Leigh Palmer (palmer@sfu.ca)
Tue, 1 Oct 1996 17:47:13 -0700

>This is off the beaten track for this group, so I
>apologize beforehand for this posting. But, since
>you guys can calculate orbital elements from a simple
>visual observation this math ought to be easy enough
>for you.
>
>I'm wondering, since Shannon Lucid spent 6 months or
>so traveling at 5 miles per second, how much did time
>slow down for her as compared to her earthbound neighbors?
>
>I'm not asking this from a "teacher" point of view where
>I already know the answer. I'm truely curious.
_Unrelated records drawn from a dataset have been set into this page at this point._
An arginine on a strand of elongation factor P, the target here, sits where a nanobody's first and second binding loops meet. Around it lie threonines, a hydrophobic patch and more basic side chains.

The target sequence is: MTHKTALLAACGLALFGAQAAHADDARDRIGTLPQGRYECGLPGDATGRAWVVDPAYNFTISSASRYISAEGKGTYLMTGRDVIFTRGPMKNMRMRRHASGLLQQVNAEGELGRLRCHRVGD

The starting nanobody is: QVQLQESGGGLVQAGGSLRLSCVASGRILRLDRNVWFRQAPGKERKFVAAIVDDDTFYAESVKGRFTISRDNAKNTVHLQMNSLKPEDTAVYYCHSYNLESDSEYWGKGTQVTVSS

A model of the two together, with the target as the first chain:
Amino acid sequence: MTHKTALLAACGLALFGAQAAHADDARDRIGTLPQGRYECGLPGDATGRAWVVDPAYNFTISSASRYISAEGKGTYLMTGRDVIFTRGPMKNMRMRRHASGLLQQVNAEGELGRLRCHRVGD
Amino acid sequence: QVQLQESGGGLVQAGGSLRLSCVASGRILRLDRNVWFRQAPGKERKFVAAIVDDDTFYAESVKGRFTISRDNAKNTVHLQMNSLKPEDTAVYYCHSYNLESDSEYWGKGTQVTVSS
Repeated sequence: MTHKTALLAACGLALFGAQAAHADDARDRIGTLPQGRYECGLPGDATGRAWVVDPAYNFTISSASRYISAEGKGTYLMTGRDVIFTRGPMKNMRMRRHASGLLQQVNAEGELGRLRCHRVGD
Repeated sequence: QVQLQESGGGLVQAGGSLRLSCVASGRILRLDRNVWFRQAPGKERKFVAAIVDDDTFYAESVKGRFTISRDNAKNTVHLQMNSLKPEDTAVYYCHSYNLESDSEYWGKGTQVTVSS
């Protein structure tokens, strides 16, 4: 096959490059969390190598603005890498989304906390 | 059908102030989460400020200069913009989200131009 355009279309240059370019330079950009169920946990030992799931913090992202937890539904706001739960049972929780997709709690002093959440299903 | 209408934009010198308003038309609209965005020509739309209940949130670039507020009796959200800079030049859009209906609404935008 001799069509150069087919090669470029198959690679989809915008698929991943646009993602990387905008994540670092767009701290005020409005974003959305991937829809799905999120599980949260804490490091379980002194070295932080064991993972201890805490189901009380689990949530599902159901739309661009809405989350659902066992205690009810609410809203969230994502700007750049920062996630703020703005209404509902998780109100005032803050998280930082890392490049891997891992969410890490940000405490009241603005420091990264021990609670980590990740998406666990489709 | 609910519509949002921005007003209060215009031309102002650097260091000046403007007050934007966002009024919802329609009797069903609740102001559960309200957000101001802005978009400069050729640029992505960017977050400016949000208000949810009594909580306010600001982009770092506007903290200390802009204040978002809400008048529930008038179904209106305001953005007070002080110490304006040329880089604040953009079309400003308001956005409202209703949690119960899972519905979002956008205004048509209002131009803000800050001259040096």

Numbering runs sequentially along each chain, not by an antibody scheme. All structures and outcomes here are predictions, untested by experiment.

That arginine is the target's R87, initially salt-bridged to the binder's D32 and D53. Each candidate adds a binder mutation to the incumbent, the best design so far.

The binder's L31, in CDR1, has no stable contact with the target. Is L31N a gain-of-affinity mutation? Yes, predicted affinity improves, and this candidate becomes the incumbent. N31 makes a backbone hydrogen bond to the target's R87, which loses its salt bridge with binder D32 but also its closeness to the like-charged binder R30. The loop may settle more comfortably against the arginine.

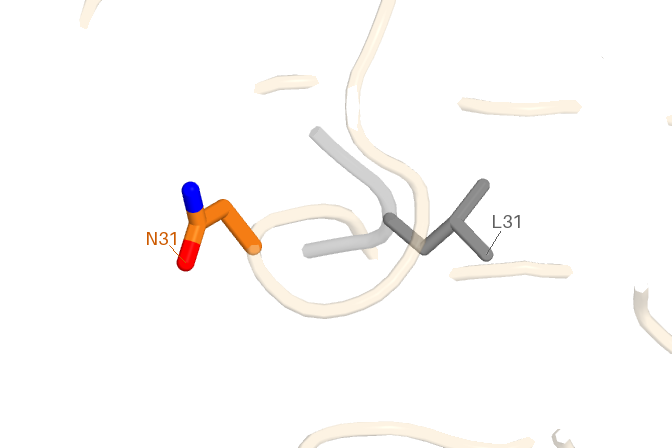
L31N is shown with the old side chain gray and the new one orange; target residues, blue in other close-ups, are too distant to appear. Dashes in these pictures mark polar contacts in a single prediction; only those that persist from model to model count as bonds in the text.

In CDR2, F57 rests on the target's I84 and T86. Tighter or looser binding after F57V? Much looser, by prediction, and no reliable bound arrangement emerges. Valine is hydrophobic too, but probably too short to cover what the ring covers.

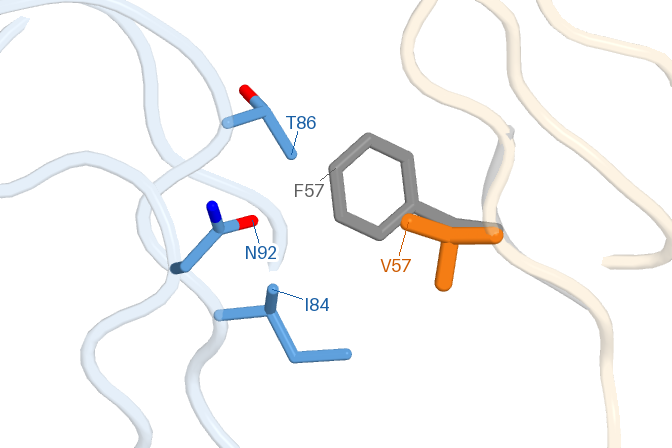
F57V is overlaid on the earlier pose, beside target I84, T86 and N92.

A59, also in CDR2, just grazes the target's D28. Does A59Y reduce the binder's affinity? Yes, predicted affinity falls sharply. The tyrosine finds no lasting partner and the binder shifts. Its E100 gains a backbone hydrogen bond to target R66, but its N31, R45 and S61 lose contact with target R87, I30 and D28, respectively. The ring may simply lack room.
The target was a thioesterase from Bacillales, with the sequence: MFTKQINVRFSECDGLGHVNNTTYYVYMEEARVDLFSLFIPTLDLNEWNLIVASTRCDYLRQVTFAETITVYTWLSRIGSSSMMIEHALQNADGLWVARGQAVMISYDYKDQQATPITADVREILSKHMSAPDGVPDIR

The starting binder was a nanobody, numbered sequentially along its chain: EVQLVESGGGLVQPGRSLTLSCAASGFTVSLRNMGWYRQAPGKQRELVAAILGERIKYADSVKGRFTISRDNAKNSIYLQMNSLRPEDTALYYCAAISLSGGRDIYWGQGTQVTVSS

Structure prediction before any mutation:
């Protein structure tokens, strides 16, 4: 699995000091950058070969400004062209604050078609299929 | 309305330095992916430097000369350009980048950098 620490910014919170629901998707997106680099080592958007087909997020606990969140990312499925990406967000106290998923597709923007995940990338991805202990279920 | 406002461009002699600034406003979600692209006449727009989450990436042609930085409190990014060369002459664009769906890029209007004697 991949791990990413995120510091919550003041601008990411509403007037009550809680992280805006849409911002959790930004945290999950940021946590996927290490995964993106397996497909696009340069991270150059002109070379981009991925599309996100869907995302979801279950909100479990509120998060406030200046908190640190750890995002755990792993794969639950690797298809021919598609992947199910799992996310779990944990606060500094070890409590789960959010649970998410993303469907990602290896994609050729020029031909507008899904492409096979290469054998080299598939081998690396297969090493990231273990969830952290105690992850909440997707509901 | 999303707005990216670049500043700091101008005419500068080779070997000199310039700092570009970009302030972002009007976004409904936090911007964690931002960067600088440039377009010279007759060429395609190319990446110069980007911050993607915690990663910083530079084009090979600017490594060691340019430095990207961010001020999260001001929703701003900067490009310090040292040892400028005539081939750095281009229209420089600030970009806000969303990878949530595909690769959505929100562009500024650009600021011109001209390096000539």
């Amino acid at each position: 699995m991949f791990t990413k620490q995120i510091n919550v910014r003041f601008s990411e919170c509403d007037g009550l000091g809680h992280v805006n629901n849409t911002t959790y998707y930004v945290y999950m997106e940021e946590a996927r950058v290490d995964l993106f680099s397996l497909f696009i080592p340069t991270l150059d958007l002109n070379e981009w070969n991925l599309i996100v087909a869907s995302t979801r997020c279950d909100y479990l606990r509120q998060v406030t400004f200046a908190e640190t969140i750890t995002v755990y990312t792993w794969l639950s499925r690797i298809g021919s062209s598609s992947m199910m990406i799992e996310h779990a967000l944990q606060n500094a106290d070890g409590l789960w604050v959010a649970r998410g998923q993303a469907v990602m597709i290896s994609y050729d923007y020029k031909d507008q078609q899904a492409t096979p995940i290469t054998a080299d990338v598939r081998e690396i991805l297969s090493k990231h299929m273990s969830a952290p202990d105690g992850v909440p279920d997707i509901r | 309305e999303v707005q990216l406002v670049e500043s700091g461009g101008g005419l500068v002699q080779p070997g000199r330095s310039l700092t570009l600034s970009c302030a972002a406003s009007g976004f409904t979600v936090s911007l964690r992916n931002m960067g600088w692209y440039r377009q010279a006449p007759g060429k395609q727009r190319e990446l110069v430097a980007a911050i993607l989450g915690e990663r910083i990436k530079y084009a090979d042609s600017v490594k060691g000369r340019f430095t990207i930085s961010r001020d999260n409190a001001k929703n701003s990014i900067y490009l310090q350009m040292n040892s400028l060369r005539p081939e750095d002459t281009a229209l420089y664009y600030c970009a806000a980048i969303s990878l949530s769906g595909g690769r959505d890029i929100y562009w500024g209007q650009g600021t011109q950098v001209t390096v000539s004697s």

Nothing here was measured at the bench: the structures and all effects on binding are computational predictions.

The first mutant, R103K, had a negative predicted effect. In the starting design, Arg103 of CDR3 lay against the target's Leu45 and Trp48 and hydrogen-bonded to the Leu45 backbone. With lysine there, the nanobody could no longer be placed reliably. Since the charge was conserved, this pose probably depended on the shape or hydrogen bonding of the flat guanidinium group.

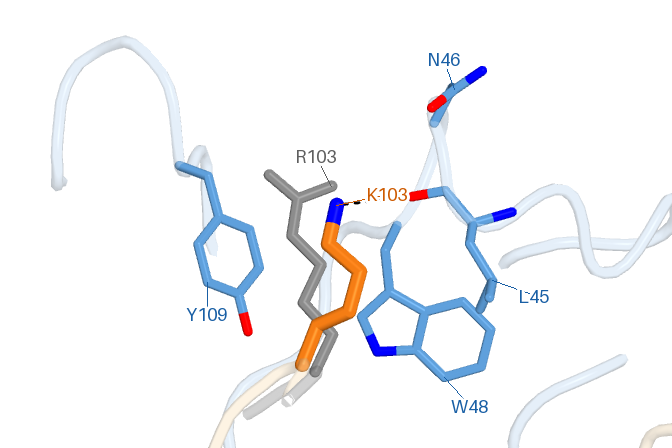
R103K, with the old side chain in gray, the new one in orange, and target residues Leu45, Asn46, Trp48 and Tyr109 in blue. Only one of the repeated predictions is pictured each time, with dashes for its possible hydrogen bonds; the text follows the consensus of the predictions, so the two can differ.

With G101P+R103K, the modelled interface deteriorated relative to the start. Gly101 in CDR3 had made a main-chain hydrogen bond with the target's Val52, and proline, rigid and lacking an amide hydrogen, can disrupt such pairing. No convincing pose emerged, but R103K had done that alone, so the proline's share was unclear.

I'm slow on the calculator, but this is the result I get
taking special and general relativistic effects into account.
An astronaut in a circular orbit around the Earth will have
a watch which ticks at a rate A times as fast as a clock on
Earth's surface, where A is given by the expression

                     GM  /  1     3   \
            A = 1 + ---- | --- - ---- |
                    c^2  \  R     2r  /

Where G = universal gravitational constant, M = mass of Earth,
c^2 = speed of light squared, R = radius of Earth, and
r = radius of orbit.

The amount of time Shannon Lucid's watch would have differed
from an earthbound watch if both were perfect timekeepers
would be given by the expression

                                 GMT  /  1     3   \
           delta t = (A - 1)T = ----- | --- - ---- |
                                 c^2  \  R     2r  /

where T is the time elapsed on Earth (six months). Note that
if the astronaut is in an orbit with a radius of 1.5 R she
will neither gain nor loose time on her watch! In this case
she was in a  considerably smaller orbit and her watch would
indeed have lost time.

I'll leave it to the industrious students to plug in the
numbers and post the result here. I will note that in the
derivation of the formula above I have assumed the effects
are small. That is why the result is simple.

It's nice to be able to contribute something to this group.

Leigh